Price pressure is also accumulating.
The number of players in the mid - stream integration layer is increasing, and the product homogeneity is rising. When multiple manufacturers can provide interference equipment covering mainstream frequency bands, a price war is almost inevitable. For service - type enterprises with already low gross profit margins, this will further compress the profit space.
The ambiguity of compliance boundaries is the third risk point.
Countermeasure equipment essentially intervenes in the electromagnetic spectrum. If high - power radio interference equipment is not properly managed, it may have a collateral impact on legal communications. How to find a balance between effective countermeasures and electromagnetic compatibility is an issue that regulatory policies need to continuously refine.
This shot of countermeasures is just the beginning.

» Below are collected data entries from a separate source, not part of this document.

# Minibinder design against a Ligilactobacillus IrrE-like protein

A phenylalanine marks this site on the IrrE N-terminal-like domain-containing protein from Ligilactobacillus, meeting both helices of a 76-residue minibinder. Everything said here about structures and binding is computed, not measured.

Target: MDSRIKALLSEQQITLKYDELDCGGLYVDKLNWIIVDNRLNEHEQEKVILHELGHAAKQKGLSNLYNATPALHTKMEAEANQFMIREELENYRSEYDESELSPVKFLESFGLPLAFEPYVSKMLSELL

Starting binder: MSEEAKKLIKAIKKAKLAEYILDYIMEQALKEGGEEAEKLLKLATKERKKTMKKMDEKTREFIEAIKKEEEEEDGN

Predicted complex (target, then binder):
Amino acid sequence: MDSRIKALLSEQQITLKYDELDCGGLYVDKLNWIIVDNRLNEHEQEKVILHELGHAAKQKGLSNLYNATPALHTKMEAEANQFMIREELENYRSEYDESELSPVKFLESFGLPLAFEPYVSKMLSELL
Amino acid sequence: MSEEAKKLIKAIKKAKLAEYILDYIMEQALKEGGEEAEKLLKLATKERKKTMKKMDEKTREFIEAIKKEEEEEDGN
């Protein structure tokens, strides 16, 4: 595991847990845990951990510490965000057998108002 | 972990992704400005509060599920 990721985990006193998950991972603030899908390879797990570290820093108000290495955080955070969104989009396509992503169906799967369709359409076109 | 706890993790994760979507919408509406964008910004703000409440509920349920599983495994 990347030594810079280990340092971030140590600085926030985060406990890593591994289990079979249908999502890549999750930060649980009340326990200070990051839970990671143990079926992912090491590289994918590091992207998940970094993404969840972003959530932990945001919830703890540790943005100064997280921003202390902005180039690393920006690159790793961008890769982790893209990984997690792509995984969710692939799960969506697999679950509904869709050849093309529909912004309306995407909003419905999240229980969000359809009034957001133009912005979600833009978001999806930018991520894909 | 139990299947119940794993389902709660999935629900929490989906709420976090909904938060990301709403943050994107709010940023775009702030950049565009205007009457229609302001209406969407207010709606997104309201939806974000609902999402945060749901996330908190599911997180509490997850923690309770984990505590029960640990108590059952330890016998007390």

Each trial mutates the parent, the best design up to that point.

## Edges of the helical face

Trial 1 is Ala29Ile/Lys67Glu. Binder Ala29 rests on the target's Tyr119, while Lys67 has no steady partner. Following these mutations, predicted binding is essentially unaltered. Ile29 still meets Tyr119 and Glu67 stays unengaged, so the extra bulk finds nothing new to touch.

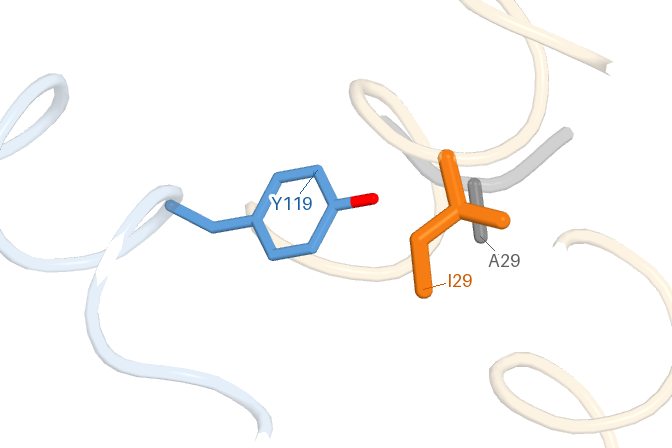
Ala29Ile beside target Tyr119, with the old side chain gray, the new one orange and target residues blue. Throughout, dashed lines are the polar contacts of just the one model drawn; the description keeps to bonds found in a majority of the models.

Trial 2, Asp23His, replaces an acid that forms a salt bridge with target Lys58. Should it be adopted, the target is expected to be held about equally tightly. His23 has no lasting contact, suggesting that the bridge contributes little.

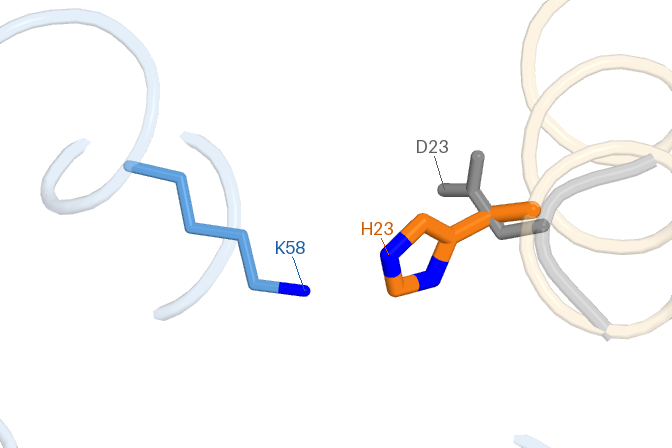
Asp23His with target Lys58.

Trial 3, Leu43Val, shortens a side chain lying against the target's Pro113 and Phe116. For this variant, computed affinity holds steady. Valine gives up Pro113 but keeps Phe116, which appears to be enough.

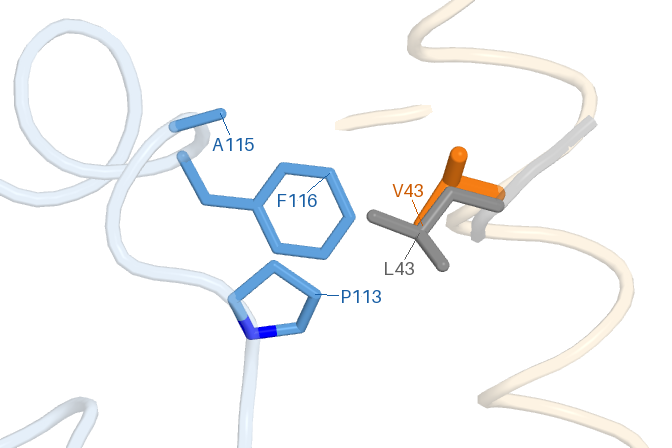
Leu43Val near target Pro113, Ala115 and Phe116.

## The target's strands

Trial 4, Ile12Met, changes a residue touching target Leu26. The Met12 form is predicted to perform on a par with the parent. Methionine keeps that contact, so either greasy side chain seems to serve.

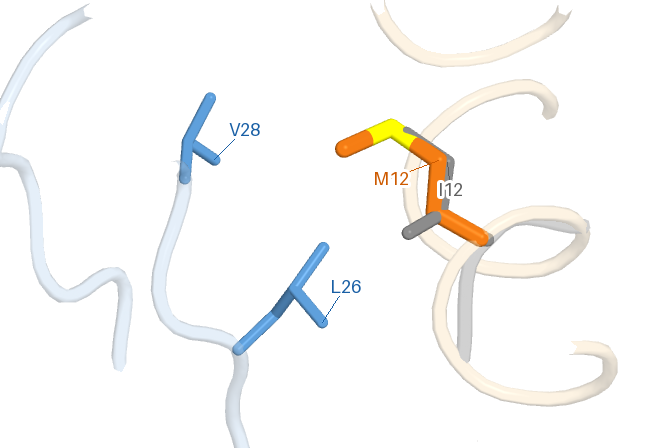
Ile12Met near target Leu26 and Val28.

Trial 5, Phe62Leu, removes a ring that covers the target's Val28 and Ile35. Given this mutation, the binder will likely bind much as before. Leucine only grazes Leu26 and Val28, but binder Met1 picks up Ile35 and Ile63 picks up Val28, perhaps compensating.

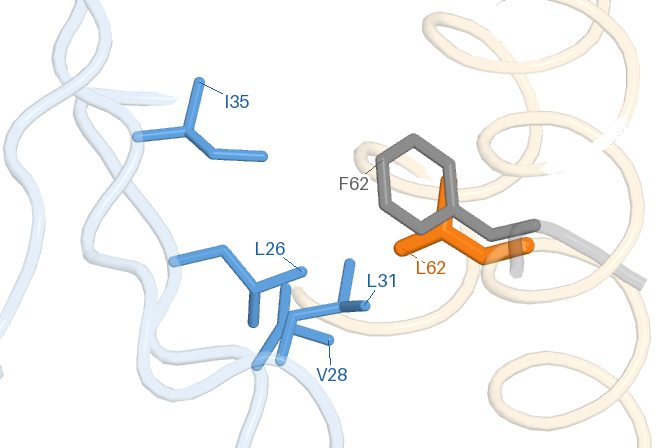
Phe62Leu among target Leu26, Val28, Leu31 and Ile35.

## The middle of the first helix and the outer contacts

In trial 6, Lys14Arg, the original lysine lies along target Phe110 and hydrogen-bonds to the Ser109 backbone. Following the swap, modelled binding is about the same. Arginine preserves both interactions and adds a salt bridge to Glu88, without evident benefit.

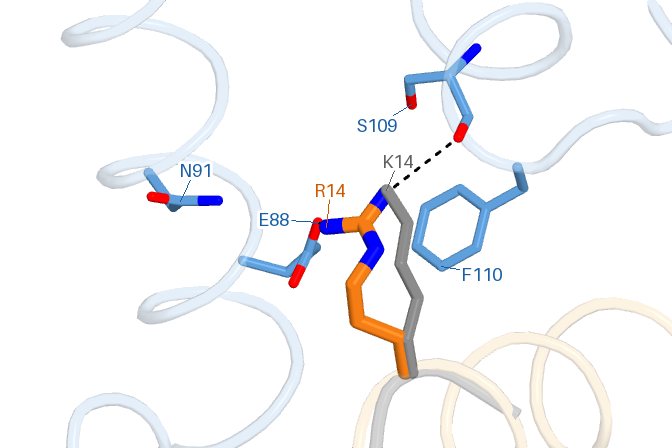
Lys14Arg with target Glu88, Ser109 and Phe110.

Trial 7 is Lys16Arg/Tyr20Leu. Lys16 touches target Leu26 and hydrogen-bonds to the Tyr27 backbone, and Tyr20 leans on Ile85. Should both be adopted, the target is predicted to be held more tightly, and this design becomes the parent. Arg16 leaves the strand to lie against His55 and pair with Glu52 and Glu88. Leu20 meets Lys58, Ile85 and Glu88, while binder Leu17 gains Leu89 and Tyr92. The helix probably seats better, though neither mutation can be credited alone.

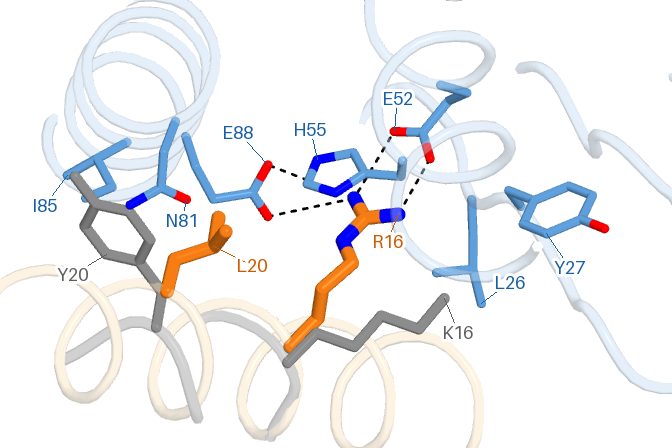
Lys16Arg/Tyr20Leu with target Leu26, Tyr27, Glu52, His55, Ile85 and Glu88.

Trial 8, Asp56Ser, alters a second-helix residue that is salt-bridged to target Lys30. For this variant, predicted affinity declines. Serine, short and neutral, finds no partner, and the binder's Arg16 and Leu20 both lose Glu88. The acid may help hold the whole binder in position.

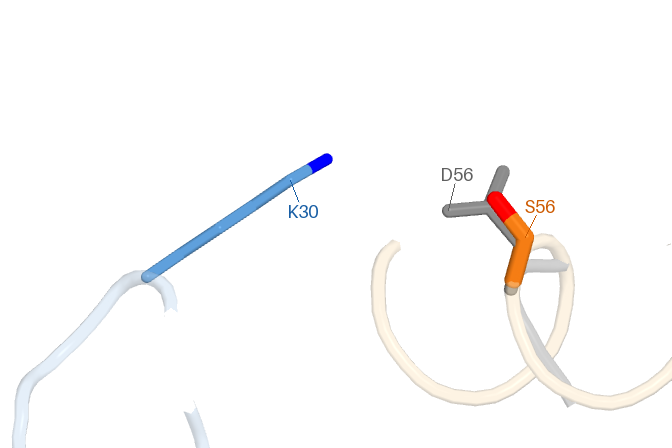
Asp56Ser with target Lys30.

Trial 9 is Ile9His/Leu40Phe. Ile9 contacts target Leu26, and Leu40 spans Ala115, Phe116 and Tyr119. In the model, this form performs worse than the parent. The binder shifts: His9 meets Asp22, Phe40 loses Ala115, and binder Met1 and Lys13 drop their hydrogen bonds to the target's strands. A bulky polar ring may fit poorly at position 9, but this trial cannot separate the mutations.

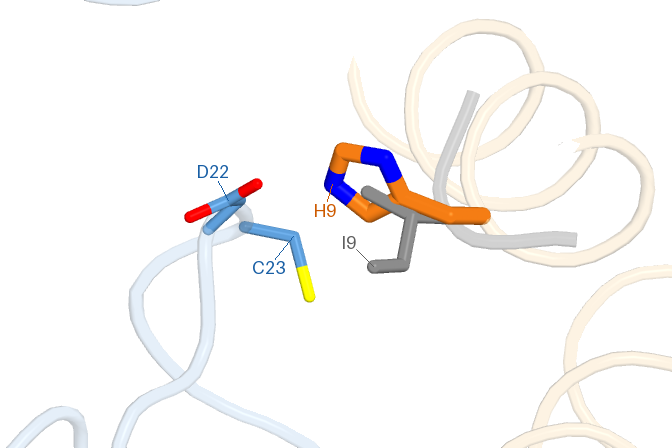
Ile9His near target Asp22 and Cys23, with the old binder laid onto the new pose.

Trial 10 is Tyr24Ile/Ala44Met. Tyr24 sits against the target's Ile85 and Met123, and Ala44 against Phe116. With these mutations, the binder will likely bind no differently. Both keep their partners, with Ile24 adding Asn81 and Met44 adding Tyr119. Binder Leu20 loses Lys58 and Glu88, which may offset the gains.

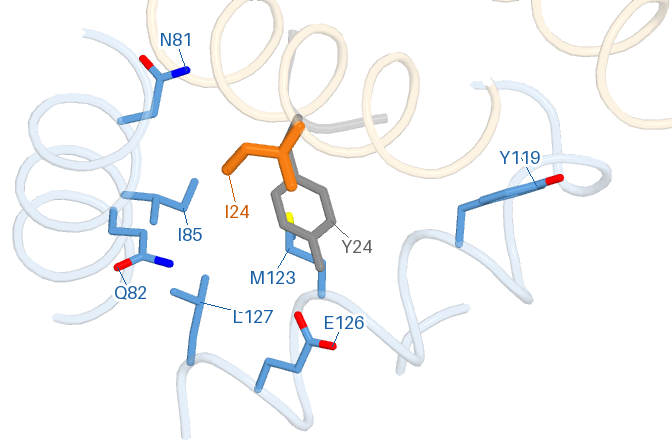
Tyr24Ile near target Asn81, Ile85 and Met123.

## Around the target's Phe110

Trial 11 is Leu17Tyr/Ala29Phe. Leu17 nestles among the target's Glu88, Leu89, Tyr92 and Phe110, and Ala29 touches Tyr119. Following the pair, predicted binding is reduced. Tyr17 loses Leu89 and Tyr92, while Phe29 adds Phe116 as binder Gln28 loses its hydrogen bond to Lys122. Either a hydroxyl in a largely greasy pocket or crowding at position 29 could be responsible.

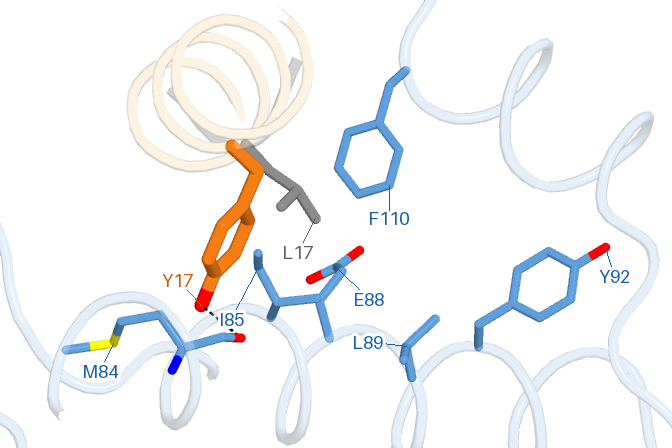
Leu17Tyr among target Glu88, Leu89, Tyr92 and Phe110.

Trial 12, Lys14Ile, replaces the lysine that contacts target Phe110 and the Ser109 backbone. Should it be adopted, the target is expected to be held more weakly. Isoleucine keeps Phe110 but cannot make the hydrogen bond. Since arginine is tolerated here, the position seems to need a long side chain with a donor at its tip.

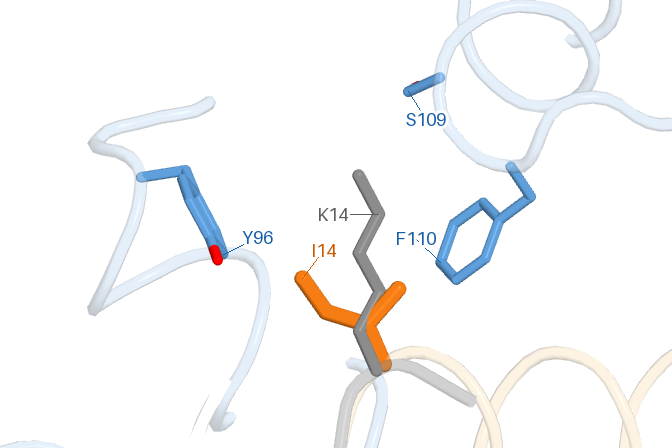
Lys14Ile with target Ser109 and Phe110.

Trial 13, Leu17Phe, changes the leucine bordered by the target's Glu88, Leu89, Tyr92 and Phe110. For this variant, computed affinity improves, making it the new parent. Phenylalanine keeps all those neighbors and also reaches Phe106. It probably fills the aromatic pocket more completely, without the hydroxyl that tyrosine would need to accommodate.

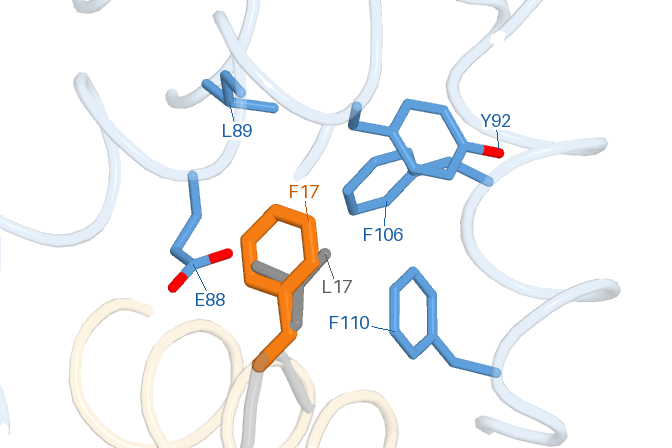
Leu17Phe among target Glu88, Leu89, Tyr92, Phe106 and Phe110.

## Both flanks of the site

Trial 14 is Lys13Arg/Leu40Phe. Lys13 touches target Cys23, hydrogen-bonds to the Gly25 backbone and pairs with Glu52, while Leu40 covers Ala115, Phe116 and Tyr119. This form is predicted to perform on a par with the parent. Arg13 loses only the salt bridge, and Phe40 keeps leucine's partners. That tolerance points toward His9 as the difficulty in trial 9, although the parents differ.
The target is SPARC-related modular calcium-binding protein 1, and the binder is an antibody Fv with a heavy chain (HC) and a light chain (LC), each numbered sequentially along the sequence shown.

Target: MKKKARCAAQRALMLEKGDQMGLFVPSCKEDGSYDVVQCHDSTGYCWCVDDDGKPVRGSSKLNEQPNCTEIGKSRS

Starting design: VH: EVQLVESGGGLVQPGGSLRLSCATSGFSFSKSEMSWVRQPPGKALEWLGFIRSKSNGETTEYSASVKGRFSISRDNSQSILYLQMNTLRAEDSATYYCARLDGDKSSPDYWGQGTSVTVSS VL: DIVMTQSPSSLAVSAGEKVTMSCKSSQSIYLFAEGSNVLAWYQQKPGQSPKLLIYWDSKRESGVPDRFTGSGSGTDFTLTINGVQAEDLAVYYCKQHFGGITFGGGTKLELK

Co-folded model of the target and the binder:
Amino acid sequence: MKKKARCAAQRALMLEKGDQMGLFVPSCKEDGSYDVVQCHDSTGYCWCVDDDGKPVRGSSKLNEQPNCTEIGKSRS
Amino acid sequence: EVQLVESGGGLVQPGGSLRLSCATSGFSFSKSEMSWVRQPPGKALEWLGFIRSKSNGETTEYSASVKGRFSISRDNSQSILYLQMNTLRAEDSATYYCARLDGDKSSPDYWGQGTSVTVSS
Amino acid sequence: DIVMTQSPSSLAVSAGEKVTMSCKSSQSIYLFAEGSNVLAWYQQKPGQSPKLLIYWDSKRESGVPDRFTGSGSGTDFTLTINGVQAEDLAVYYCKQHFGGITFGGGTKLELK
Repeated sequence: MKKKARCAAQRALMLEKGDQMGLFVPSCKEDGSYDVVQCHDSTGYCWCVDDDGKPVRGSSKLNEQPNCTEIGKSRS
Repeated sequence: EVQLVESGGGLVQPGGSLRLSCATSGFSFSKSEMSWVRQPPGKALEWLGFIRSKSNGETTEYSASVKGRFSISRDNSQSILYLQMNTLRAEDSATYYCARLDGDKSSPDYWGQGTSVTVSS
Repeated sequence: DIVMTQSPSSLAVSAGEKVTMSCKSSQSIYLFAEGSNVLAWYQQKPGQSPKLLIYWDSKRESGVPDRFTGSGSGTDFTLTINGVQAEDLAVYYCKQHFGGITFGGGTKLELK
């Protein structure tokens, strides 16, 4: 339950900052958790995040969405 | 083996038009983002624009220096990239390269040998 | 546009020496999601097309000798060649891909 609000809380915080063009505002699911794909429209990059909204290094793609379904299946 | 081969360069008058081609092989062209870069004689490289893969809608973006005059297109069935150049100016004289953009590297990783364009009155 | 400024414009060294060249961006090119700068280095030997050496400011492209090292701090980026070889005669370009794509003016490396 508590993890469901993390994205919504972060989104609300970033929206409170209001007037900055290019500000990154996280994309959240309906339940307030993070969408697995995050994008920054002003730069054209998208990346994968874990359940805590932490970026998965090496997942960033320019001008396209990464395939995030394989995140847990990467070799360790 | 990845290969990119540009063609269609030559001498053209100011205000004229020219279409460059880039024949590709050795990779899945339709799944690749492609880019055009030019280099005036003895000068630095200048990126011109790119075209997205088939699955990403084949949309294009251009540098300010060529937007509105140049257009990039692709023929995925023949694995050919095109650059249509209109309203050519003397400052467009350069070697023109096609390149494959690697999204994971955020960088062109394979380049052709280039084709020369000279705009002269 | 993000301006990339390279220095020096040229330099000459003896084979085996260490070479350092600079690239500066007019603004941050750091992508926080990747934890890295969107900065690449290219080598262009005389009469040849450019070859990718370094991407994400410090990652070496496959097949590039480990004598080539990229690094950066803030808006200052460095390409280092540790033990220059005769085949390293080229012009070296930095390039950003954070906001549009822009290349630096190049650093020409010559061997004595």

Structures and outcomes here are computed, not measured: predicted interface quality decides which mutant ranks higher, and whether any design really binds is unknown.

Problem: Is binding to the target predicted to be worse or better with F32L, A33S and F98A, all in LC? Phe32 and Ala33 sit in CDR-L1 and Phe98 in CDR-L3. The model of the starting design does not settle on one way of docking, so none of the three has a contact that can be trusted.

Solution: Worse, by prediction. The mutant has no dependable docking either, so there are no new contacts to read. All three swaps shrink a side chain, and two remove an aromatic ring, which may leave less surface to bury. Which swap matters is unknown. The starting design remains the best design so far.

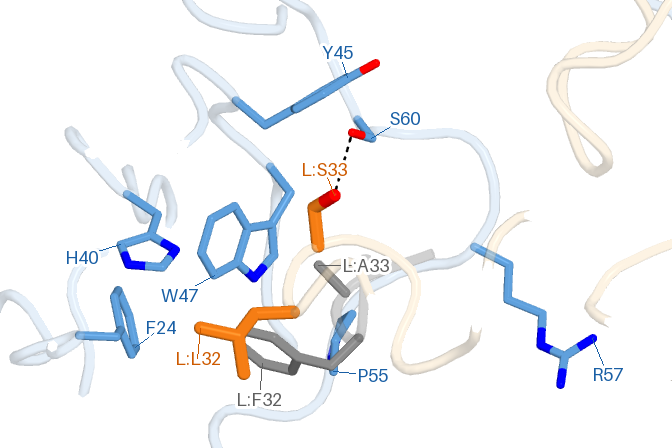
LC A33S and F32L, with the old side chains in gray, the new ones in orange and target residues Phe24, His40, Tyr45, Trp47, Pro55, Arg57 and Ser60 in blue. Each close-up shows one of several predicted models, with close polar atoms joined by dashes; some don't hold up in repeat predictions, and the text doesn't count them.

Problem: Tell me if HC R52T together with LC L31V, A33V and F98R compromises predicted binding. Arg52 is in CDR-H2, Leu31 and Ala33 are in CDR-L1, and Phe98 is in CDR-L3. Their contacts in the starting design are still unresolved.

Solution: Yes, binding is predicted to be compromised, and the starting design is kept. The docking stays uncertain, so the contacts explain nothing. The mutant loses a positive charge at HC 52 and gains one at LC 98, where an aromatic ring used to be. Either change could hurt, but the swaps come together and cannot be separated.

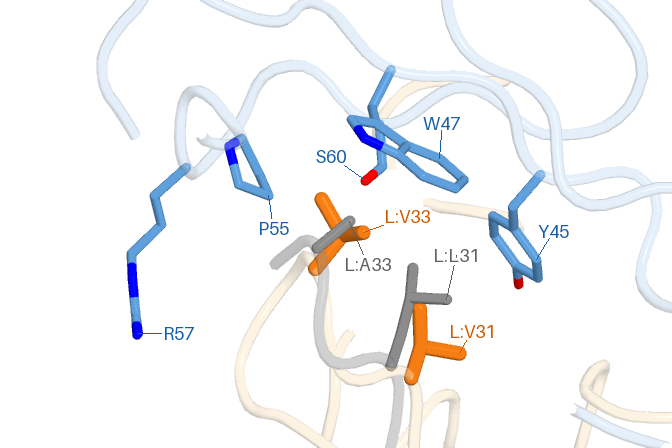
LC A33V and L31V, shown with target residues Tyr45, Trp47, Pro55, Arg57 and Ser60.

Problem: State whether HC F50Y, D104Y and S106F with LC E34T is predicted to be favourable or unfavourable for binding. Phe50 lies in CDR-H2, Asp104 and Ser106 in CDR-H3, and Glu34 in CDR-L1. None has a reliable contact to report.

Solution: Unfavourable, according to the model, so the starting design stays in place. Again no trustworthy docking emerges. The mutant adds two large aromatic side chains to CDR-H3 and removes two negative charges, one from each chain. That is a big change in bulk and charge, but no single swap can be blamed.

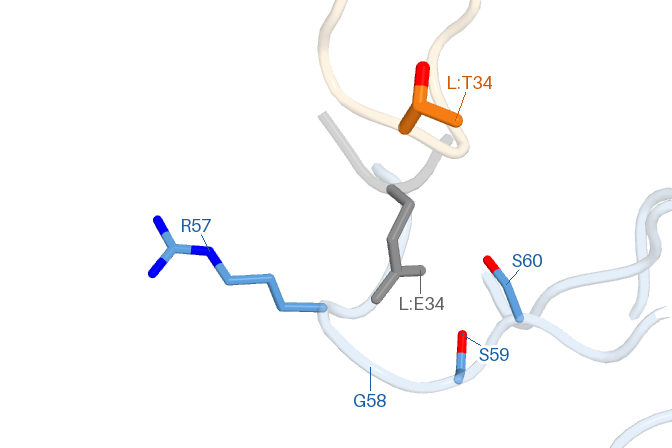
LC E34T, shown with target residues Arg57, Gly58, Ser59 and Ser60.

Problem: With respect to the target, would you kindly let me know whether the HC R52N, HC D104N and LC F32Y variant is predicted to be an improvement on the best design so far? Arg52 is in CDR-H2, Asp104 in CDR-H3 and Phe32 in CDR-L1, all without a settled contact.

The current stage of the drone countermeasure industry is a bit like the network security industry twenty years ago. At that time, the business model was to sell firewalls and anti - virus software, which was a single - point defense thinking.
Later, the evolution direction was from products to services, from services to platforms, and from platforms to ecosystems, and finally formed a complete security system covering endpoints, networks, clouds, and data today.
The safety management of the low - altitude economy will probably follow a similar path.
Today's countermeasure equipment manufacturers may become suppliers of low - altitude traffic management systems tomorrow. Yunxiang Technology's layout on its three core software platforms has already reflected this strategic intention of transitioning from products to platforms.
As the opening of the low - altitude airspace continues to deepen and the flight density continues to increase, the concept of "anti - illegal drone flights" may be covered by the more grand "low - altitude traffic management". By that day, today's enterprises selling countermeasure guns and jammers will either have completed the transformation into platform operators or have been integrated into a larger industrial ecosystem.
From "anti - illegal drone flights" to "low - altitude security" and from "low - altitude security" to "airspace management", this is an industrial evolution path initiated by legal pressure, supported by technological capabilities, and driven by business models.